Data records

───

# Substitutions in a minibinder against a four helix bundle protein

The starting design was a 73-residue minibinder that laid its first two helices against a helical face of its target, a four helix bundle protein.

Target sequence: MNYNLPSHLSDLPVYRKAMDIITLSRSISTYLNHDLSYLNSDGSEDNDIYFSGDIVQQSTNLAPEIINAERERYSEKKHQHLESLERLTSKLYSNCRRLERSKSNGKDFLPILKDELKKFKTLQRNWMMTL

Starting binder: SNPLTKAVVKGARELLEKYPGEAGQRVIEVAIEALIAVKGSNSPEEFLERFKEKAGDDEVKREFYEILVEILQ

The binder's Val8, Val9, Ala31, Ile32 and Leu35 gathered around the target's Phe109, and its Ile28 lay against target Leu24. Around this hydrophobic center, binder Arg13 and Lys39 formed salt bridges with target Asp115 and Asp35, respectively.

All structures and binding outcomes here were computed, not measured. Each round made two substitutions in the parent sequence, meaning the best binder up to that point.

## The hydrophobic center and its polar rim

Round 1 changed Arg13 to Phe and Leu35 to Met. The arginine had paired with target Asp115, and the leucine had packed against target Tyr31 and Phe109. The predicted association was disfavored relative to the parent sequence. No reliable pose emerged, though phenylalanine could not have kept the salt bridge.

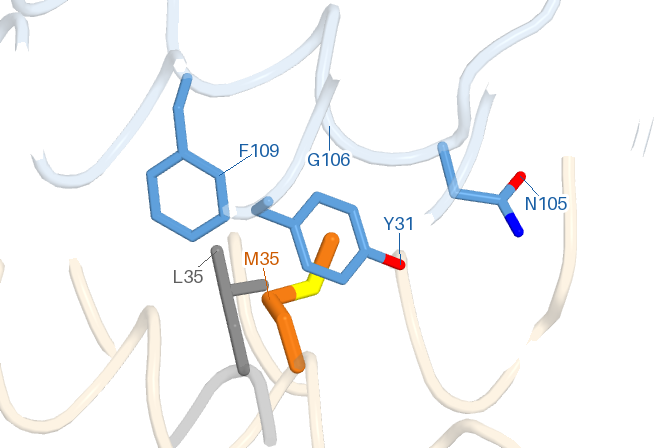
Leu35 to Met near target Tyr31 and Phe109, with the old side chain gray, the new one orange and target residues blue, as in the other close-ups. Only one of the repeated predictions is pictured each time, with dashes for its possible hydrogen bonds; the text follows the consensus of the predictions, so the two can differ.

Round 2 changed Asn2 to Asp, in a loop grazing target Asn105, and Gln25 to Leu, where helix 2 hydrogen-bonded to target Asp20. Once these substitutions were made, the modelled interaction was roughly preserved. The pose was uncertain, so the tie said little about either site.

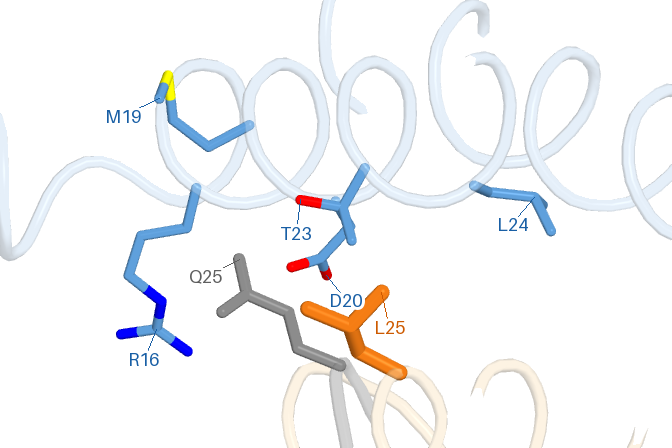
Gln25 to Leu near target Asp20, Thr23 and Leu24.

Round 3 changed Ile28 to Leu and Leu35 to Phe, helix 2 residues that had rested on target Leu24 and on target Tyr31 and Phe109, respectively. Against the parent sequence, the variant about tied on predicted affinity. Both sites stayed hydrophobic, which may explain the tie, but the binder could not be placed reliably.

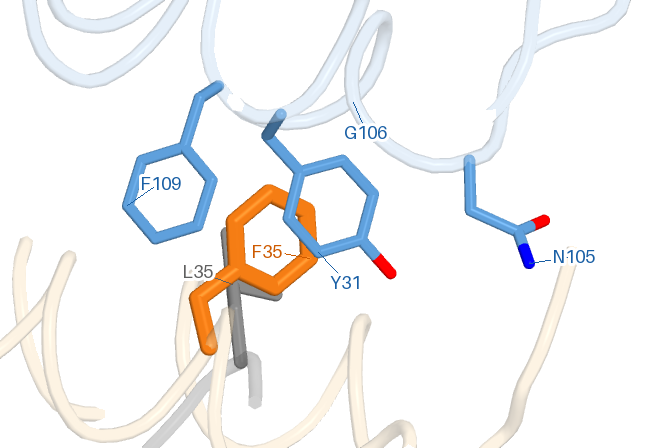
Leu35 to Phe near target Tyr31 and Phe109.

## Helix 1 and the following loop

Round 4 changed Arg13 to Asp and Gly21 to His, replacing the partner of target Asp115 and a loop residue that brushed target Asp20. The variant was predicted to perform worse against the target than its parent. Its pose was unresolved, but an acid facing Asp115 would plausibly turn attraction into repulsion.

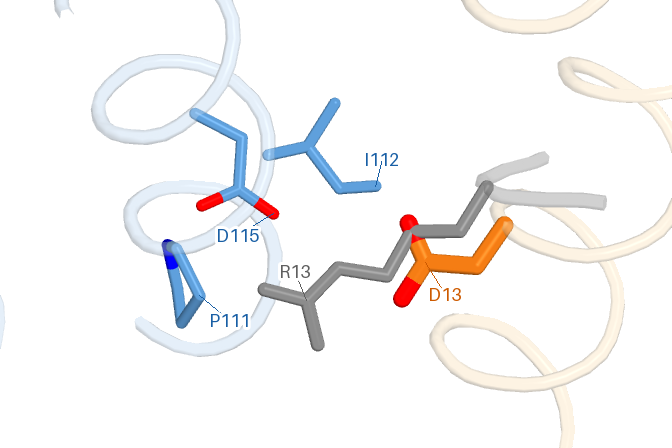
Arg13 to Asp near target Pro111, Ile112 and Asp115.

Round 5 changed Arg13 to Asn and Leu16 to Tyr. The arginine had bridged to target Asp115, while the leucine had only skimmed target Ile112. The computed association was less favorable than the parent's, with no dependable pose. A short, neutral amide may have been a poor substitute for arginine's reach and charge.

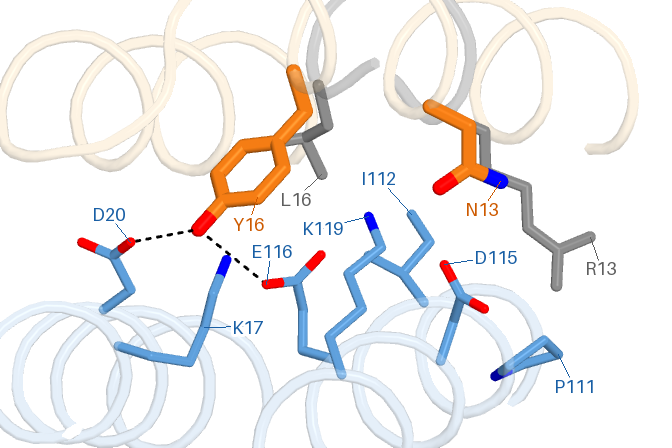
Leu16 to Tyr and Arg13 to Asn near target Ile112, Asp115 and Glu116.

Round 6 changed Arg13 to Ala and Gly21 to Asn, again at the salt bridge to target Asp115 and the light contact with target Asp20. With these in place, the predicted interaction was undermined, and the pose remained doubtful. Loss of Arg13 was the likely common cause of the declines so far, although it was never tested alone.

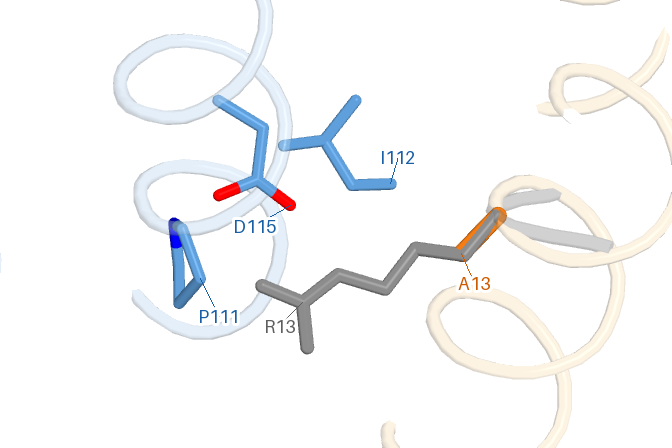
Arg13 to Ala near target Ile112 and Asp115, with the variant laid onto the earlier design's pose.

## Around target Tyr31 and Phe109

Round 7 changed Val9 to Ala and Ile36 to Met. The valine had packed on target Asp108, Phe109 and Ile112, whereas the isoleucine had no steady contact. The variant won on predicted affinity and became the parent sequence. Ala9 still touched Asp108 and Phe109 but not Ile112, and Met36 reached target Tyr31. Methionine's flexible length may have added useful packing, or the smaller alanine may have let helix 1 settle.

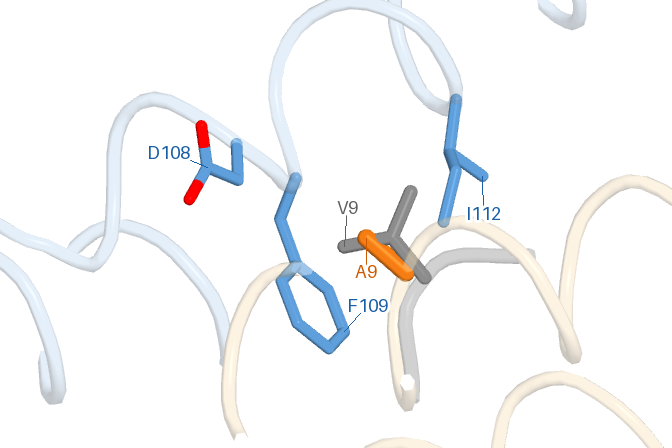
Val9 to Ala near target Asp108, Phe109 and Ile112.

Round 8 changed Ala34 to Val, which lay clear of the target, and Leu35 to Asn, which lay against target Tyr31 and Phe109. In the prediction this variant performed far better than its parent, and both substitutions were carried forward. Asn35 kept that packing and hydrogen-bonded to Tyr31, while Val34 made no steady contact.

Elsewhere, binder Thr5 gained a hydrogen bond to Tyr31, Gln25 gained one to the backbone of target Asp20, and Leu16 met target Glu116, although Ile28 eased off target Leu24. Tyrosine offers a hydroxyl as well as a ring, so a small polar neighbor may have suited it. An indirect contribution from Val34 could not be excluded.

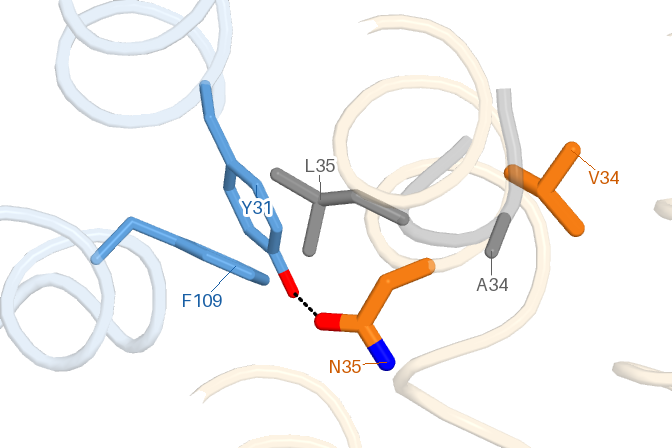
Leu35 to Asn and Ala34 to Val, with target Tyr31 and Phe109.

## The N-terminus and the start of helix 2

───

■ **Exercise details**
Check each line of the records for the word "design", and show the lines that contain it.

■ **Answer area**
The starting design was a 73-residue minibinder that laid its first two helices against a helical face of its target, a four helix bundle protein.
Arg13 to Ala near target Ile112 and Asp115, with the variant laid onto the earlier design's pose.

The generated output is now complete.